# WORK TASK:
For the records below, reproduce exactly the line that contains "V57I appears beside target Y36, I41 and E45." and all subsequent lines, with nothing left out and nothing added.
EXTRACTED ENTRIES section start
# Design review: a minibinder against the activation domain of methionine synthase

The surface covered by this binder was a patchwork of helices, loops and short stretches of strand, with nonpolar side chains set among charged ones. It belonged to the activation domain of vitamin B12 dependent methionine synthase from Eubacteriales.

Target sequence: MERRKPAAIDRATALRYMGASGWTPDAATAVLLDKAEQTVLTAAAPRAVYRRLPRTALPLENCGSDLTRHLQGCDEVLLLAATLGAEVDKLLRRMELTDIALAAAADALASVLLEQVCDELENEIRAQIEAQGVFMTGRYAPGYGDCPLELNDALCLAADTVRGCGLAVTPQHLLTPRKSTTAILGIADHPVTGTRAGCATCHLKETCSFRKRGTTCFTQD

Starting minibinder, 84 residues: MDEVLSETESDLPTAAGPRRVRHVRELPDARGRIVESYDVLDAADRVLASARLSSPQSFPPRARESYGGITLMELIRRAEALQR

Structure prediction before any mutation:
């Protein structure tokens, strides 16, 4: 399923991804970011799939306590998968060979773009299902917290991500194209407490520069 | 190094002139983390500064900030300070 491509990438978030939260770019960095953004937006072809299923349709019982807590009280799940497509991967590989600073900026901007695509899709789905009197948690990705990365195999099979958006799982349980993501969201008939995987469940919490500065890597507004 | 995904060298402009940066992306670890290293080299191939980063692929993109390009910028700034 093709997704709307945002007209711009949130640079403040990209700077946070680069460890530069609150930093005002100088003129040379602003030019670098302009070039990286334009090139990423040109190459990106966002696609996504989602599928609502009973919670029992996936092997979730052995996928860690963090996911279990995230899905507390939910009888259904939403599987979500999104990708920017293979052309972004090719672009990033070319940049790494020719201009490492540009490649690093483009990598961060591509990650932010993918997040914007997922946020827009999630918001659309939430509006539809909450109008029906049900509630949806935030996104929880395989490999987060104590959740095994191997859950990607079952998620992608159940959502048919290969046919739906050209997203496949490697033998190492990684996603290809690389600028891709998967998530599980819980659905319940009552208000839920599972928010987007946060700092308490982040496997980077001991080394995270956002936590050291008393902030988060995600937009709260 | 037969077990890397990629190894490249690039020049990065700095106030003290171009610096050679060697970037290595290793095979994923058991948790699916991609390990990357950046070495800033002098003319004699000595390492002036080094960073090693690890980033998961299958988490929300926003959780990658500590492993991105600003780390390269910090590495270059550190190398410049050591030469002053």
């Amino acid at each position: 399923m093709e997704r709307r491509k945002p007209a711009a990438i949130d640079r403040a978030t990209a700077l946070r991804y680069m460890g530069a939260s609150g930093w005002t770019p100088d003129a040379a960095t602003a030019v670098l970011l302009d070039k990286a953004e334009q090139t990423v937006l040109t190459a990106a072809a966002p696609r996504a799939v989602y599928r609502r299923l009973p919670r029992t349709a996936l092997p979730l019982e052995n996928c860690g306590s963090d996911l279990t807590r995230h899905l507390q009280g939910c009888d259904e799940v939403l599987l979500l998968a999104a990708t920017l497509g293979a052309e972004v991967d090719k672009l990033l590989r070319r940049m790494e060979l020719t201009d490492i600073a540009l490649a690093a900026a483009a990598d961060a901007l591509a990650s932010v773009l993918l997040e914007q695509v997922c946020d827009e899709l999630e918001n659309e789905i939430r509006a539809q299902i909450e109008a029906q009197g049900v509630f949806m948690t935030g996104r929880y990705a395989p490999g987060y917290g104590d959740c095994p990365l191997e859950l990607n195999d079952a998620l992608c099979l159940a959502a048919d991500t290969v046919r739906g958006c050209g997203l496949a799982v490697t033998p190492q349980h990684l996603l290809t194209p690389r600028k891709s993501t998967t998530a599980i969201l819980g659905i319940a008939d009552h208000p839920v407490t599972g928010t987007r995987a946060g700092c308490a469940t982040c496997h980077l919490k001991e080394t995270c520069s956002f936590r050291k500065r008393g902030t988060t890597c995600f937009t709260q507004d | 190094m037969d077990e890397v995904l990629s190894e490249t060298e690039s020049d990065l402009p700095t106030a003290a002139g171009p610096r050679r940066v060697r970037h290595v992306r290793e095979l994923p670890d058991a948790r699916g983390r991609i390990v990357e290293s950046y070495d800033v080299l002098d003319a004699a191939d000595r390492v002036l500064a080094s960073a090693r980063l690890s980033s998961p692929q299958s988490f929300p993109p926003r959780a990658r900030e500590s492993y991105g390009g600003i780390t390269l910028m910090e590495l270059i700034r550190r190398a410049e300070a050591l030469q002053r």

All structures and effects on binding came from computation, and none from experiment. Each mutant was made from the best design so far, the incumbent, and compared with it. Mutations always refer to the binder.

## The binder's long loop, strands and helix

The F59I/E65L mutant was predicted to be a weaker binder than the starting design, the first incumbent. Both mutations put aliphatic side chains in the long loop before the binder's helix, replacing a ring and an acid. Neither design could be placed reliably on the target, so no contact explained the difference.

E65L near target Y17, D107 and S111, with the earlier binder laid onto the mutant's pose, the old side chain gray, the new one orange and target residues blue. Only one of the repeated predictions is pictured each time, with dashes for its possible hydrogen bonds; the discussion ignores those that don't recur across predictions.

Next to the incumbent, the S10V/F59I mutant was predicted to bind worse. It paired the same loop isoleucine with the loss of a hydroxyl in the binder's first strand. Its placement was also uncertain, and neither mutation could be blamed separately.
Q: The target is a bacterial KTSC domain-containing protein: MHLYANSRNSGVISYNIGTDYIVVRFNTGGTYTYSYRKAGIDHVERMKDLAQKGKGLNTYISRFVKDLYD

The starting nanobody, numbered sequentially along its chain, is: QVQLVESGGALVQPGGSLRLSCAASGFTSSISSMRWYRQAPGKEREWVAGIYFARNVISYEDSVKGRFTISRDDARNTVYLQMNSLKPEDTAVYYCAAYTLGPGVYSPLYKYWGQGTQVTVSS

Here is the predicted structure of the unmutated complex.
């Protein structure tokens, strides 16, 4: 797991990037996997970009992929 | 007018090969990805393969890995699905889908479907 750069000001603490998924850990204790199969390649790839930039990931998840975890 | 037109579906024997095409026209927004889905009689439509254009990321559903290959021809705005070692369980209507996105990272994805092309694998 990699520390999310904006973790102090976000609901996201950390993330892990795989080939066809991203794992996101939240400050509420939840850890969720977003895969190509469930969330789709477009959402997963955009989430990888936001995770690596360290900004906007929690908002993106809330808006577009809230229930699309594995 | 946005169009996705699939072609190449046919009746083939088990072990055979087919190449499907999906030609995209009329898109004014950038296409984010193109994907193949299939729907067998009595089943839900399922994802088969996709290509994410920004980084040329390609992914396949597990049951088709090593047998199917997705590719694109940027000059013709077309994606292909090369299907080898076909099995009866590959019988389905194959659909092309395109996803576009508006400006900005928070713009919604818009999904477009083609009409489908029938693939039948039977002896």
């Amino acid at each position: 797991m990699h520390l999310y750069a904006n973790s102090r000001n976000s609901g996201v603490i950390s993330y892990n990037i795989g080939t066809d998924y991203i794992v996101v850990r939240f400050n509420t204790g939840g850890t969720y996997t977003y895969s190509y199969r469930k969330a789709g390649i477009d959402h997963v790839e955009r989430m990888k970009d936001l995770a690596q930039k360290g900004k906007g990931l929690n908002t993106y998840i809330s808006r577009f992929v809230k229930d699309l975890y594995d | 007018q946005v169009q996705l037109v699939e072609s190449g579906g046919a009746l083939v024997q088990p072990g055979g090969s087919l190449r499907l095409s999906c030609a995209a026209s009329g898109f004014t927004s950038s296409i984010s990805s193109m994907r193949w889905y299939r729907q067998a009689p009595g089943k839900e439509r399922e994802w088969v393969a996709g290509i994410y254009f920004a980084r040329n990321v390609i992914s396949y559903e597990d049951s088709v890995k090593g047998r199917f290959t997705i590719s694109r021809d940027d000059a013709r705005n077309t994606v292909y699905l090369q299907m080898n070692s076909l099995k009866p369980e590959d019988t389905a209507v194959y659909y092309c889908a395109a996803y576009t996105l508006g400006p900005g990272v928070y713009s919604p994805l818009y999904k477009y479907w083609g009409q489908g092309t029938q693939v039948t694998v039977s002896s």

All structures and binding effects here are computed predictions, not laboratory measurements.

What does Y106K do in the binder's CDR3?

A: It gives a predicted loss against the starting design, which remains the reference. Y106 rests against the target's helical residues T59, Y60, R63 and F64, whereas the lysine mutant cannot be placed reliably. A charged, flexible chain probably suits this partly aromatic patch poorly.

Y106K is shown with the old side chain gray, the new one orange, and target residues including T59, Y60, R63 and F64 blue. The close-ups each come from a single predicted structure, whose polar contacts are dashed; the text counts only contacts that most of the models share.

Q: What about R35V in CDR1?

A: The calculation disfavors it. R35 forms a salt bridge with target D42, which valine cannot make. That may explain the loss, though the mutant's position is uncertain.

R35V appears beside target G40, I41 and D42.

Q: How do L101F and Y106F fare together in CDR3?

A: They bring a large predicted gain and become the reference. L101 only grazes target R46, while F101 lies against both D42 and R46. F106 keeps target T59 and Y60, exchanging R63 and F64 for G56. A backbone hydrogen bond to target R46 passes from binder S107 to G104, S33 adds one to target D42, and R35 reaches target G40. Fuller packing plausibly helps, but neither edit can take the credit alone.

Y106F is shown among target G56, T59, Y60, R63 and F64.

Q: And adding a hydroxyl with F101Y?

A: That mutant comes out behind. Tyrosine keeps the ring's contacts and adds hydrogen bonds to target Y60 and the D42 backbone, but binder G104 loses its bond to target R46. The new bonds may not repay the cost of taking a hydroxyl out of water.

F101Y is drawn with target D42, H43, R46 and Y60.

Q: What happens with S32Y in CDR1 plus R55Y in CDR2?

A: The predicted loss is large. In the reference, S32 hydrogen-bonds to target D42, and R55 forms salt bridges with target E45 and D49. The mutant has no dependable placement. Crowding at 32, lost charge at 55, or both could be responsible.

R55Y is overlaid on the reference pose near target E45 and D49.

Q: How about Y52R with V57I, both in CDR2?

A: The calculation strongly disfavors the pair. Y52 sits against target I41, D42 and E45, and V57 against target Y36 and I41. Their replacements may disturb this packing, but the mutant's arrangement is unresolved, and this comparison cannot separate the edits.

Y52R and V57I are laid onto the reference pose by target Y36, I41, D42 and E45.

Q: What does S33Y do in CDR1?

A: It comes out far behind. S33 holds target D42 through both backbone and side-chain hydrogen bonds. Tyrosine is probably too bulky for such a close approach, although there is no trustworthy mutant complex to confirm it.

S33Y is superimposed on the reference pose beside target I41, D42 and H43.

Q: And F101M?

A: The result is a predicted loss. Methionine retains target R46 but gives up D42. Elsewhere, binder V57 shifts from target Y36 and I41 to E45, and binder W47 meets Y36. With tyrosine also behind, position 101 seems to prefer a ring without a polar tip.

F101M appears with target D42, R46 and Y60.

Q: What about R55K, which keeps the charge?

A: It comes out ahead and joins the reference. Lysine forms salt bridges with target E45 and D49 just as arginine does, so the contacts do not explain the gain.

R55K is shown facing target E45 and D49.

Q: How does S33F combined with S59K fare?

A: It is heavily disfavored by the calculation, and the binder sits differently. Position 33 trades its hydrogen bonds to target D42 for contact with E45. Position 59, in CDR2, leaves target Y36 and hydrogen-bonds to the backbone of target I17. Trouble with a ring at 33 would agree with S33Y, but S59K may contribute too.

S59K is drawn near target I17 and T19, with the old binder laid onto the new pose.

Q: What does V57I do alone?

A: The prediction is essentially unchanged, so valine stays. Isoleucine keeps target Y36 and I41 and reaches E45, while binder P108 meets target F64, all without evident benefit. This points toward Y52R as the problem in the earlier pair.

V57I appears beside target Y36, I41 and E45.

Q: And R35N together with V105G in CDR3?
EXTRACTED ENTRIES section end
# TASK SOLUTION:
V57I appears beside target Y36, I41 and E45.

Q: And R35N together with V105G in CDR3?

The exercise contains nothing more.